12-28-2003, 01:42 AM #1
- Join Date
- Dec 2003
Hello everyone i need some help on how to handle are chief we are a all volunteer dept with a Board of Directors and we are a LLC organization and the chief is so worried about liability with the dept if something happen at a fire or around the station he preaches this over and over i was wondering who would be ready liable if something did go wrong.We have a good group of volunteer but he is making alot of volunteer unhappy with all of this.
Last edited by fire3520; 12-29-2003 at 11:02 PM.
12-28-2003, 07:58 AM #2
- Join Date
- Oct 2002
- Chappaqua, NY
Fire3520, I will agree with your chief that liability is a big concern in the fire service. However, that does not excuse him from constantly dwelling on it and impacting the moral of the department and making the members think every move they make opens the department to a lawsuit. I am an assistant chief of a volunteer department and I am sure I share many of the same concerns as your chief does. As a chief, it is his responsibility to work with the members and the board to limit the liability as much as possible. This is done in a variety of ways - training, maintaining equipment, SOP's or SOG's and of course a properly insured fire department.
The chief and the fire department can be held responsible for negligent actions. Laws vary from state to state and I am not a lawyer so I can't recite specific laws. Think about from a common sense standpoint. We have a policy that states each driver must re-qualify on each piece of appartus they drive every six months. What would happen if a driver did not requalify for a period of six months and then got in an accident? Who is liable? My guess would be the chief and the department. Why? Because there is a policy in place and it was not adhered to. However, that does not mean that the department is going to pay millions of dollars in a settlement and the chief is going to lose his house. There are a number of mitigating circumstances. What was the cause of the accident? It very well may be that it had nothing to do with the drivers knowledge and ability to operate the apparatus, but I think you see where I am going with this.
Let's look at another scenario.

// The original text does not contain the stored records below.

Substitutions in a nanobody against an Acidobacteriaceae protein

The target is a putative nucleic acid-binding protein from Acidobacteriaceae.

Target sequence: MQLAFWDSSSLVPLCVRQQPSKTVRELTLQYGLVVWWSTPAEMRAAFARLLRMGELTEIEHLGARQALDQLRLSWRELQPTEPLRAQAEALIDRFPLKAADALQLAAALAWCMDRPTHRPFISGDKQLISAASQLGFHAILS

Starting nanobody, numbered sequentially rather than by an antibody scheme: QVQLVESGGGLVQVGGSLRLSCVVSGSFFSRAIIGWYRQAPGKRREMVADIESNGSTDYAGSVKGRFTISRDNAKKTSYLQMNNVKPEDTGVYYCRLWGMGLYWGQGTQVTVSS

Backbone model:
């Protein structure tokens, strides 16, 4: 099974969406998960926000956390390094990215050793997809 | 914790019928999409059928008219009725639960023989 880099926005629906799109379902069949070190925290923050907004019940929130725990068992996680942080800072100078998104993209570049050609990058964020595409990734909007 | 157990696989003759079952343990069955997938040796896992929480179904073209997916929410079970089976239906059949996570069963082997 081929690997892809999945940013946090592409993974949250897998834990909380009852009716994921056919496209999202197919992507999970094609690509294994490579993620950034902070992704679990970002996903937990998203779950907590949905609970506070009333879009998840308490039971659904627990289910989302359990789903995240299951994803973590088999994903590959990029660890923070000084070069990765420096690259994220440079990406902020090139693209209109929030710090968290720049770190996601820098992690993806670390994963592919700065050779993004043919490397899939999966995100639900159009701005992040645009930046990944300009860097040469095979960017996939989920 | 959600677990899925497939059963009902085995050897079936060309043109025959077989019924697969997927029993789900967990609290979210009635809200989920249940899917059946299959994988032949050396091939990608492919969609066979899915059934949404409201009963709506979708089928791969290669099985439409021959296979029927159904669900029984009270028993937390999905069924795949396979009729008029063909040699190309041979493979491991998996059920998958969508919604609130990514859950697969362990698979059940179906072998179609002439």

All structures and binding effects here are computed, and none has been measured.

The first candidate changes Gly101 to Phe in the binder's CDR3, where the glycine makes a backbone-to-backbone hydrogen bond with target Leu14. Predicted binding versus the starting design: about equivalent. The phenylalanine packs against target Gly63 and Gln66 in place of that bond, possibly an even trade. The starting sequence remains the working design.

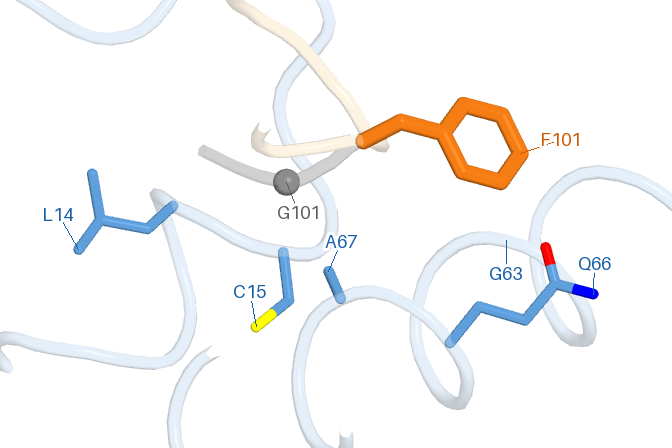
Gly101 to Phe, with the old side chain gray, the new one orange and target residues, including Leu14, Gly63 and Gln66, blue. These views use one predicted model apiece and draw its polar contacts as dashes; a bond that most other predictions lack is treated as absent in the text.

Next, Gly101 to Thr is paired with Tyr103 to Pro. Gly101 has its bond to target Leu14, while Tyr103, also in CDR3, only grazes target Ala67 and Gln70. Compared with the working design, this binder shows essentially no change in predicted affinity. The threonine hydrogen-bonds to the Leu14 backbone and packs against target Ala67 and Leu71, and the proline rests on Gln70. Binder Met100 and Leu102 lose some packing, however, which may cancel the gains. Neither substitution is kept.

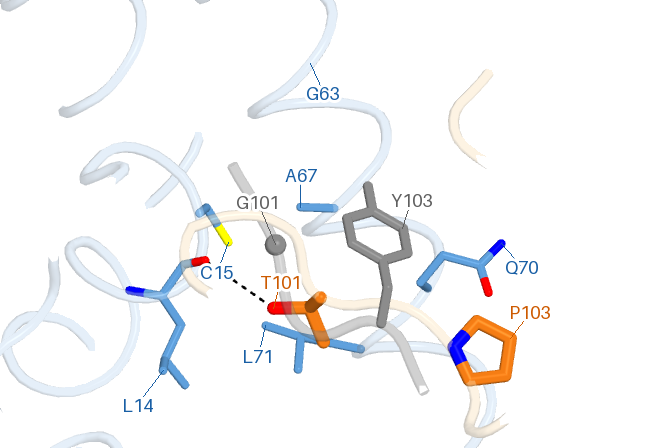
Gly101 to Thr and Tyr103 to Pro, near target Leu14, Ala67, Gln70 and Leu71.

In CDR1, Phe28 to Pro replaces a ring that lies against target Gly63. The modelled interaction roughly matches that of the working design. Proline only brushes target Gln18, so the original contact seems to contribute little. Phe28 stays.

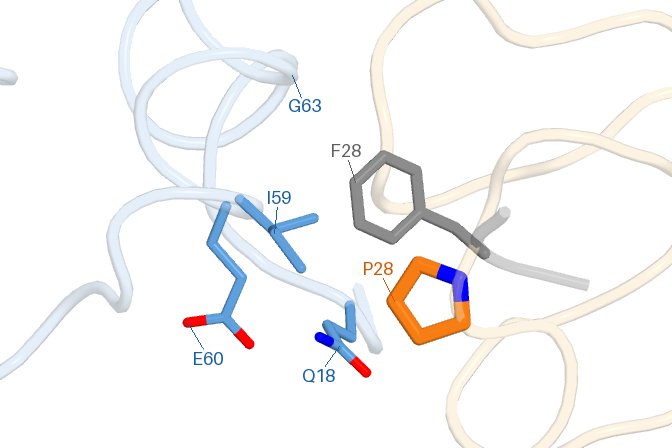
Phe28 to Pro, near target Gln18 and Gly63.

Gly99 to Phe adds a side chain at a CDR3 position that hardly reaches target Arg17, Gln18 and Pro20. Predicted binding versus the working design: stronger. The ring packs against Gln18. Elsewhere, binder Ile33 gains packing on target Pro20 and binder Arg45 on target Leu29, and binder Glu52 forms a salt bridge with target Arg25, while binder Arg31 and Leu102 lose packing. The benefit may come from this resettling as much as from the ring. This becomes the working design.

The chief sends a rookie or poorly trained firefighter into a working house fire and he (or she) gets seriously injured or killed. Think of all the possibilities with this scenario. This is why many departments have SOP's and SOG's that deal with many aspects of the departments functions such as responding, driver qualifications, training requirements, use of equipment and so on.
Lastly, what is the background of your chief? Is he a long standing and experienced member with all the necessary training? Based upon your post it sounds as if your chief is a nervous and maybe over his head. This may or may not be attributed to his level of training and experience.
OK, I have rattled on long enough. Bottom line - the chief has a right be concerned and the reponsibility to limit liability as much as possible but not terrorize the department with his worries.
12-28-2003, 10:23 AM #3
- Join Date
- Feb 1999
- Northern NY
Walk a mile in his shoes
Unfortunately in our litigating society anyone who is in charge of any organization is "in the hot seat." I was Chief of my dept for three years and it was always in the back of my mind any time that our rigs rolled on a call. You can be sued at any time for just about anything. Even if you are found not responsible, the time cost and energy of defending your self can be very draining.
All that being said, a Chief needs to make his dept members aware of their responsiblity without dwelling upon the subject and beating a dead horse. Up to date records of training, SOG's,record keeping,etc are the tools we use to defend our members in times of question. When we put on the white helmet and bugles of rank,then that responsibility goes with the office. (and not just a few extra grey hairs too!!! ).